All sorts of activity is taking place in the river itself. Prayers are being said and ritual baths are taken, but primarily it is a big laundromat. The water is a turgid brown, and knowing what goes into it I recoil from even getting my sandals wet, but scores, hundreds, thousands of people are scrubbing frothy masses of clothing in the river, and while their knickers are drying they brush their teeth and lather up and kick around for a bit of a swim. Either the hospitals are filled with ulcerous cholera patients, or there is a God.
Just before we get to Dasaswamedh, the main ghat, we cross a modern viewing platform that usually has a herd of buffalo lolling about. Once on the main ghat, the first person to approach you will try to shake your hand. If your reflex is to accept it as a friendly gesture, your hand will be held and kneaded while the pitch is made for a head massage “10 rupees only!” If you accept that, you will be led to a wooden platform, and the massage will proceed to the shoulders, arms, legs…as far and as long as you let it until you think, hmmm, this is a good deal for 10 rupees. And indeed, when the price comes up it is more like 400 rp…
Usually we leave the ghats at this point, and walk up past the barbers, bead sellers and beggars, but today, having finished our business, we decide to keep going. Right beside the main ghat, the Dharbhanga and the Maharana have some beautiful palaces, but from there things decend out of the tourist-pretty very quickly. The Harischandra ghat and it’s environs look more like the water buffalo bathing ghat. This is another cremation ground, however, the poor relative of the Manikarnika. There is no fancy temple here, just a mud flat where the bodies are washed and burned surrounded by wallowing livestock. Beside it, the Dandi Ghat has attracted some pretty strange tenants. There are holy men, sadhus, all over the city, and dreadlocks, ashes, face-paint, robes or lack of them, pet snakes, drums, skewered lips, hash-filled chillus don’t usually attract my attention, especially as there is often a pitch for money involved. So walking by the makeshift tent I barely glance in, but Katheryn says: they’ve got a human skull!. I know it’s bad manners, and I don’t usually take pictures of people with human skulls without asking, but this time I sneak one, and get out of there quick. This is India, and there are no solitary occurances, and a few yards on the sadhus have FOUR skulls on a mat in front of them. This time I ask for a photo, and the answer is no.

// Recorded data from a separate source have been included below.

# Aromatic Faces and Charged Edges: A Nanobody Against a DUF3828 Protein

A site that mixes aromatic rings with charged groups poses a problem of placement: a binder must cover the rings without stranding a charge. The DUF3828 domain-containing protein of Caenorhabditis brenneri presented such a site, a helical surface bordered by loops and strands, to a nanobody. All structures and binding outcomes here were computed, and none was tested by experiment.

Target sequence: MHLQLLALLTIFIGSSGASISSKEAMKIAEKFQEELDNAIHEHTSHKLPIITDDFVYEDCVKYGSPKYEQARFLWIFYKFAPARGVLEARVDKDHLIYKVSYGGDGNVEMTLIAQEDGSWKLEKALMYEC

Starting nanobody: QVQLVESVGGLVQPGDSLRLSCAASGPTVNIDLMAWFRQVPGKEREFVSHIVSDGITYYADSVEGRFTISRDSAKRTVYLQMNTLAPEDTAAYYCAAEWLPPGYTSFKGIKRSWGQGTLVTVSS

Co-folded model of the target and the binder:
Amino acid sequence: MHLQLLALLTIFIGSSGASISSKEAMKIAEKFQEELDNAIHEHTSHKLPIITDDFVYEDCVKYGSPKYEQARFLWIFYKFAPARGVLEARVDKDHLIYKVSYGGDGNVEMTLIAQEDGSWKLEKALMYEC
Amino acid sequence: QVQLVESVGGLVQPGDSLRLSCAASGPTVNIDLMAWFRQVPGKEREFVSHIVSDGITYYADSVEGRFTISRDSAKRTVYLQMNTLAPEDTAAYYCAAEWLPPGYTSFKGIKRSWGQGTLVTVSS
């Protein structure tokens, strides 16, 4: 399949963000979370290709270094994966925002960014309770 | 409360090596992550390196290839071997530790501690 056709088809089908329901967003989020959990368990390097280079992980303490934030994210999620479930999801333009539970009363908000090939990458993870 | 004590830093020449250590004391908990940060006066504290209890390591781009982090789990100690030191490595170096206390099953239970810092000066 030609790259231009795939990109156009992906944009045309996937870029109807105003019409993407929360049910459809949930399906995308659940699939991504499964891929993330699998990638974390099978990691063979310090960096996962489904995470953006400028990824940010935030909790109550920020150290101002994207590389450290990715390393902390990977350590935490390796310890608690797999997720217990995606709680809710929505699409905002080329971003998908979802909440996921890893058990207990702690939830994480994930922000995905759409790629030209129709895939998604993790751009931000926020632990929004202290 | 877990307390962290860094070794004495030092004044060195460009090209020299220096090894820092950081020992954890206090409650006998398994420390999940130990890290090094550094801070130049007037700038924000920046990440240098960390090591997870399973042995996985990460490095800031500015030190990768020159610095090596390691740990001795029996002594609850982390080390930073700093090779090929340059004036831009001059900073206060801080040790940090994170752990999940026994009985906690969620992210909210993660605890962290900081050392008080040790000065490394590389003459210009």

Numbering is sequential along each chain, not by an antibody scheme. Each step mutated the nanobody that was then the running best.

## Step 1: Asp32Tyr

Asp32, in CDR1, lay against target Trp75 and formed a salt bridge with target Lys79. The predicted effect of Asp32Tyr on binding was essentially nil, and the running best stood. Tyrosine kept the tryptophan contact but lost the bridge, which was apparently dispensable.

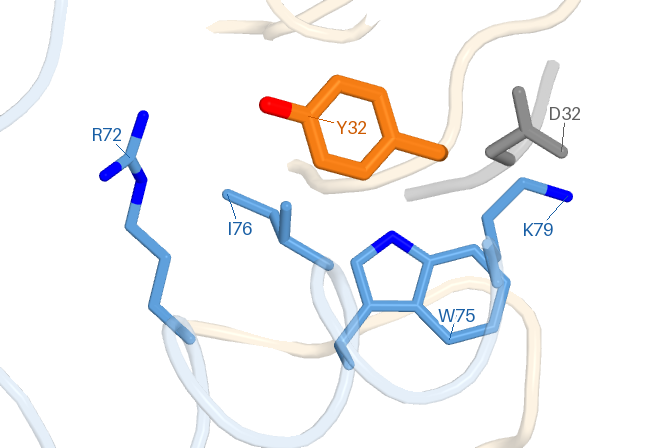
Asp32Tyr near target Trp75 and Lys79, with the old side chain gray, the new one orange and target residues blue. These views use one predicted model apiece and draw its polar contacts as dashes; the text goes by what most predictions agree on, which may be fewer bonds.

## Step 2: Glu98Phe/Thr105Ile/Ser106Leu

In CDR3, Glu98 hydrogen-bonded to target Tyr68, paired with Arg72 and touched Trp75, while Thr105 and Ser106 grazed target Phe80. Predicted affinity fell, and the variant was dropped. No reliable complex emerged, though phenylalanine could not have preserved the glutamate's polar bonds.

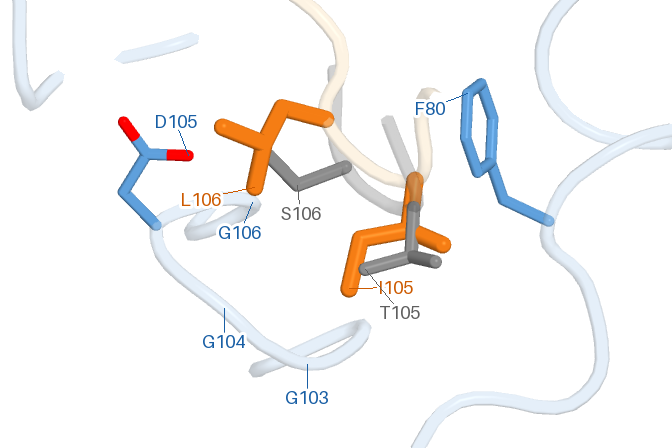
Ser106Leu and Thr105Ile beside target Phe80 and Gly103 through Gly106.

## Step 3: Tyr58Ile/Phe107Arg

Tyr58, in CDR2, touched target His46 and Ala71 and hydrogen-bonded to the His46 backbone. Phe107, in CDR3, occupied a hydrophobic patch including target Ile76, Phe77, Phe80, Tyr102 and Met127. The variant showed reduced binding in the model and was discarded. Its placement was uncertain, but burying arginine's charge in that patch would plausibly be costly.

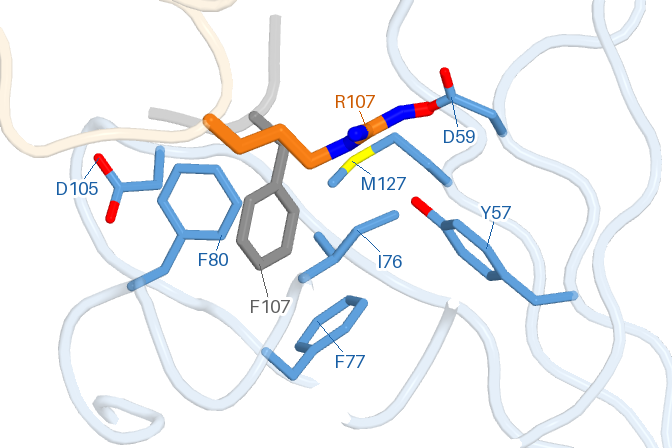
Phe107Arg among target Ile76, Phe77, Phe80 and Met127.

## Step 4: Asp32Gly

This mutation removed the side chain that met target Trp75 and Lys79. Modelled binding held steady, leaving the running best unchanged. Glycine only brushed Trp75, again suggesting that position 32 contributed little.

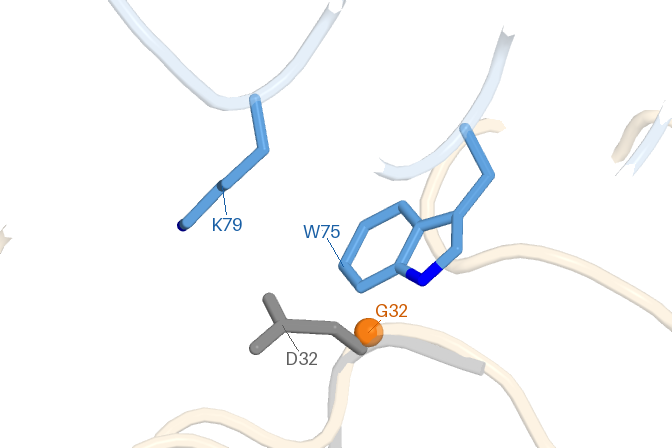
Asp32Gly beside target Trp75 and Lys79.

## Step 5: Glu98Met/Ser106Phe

At last we come to Assi Ghat, and the handsome golden sandstone steps we have been following dissolve into mud flats with boat builders and shanties squatting on them. Assi has a little of the feeling of Varanasi 20 years ago, at least from a backpackers’ view. Here, it is the foreigners who have dreadlocks and wear white robes, and when they have the munchies eat pizza at the shady local hangout. We join them for a bit, for a lemon soda, and then go down to the river to negotiate with the first “Hello! Boat?!” that we hear. We give the requisite snort at the first price: No, no, Dasaswamedh, not Delhi! Katheryn then gets a rise out of some kids soaping up in the water. What is your name? they call, and she responds: He’s James Bond! And I add: She’s Karina Kapoor! as some Bollywood music sets Katheryn off miming the dance moves of the popular diva.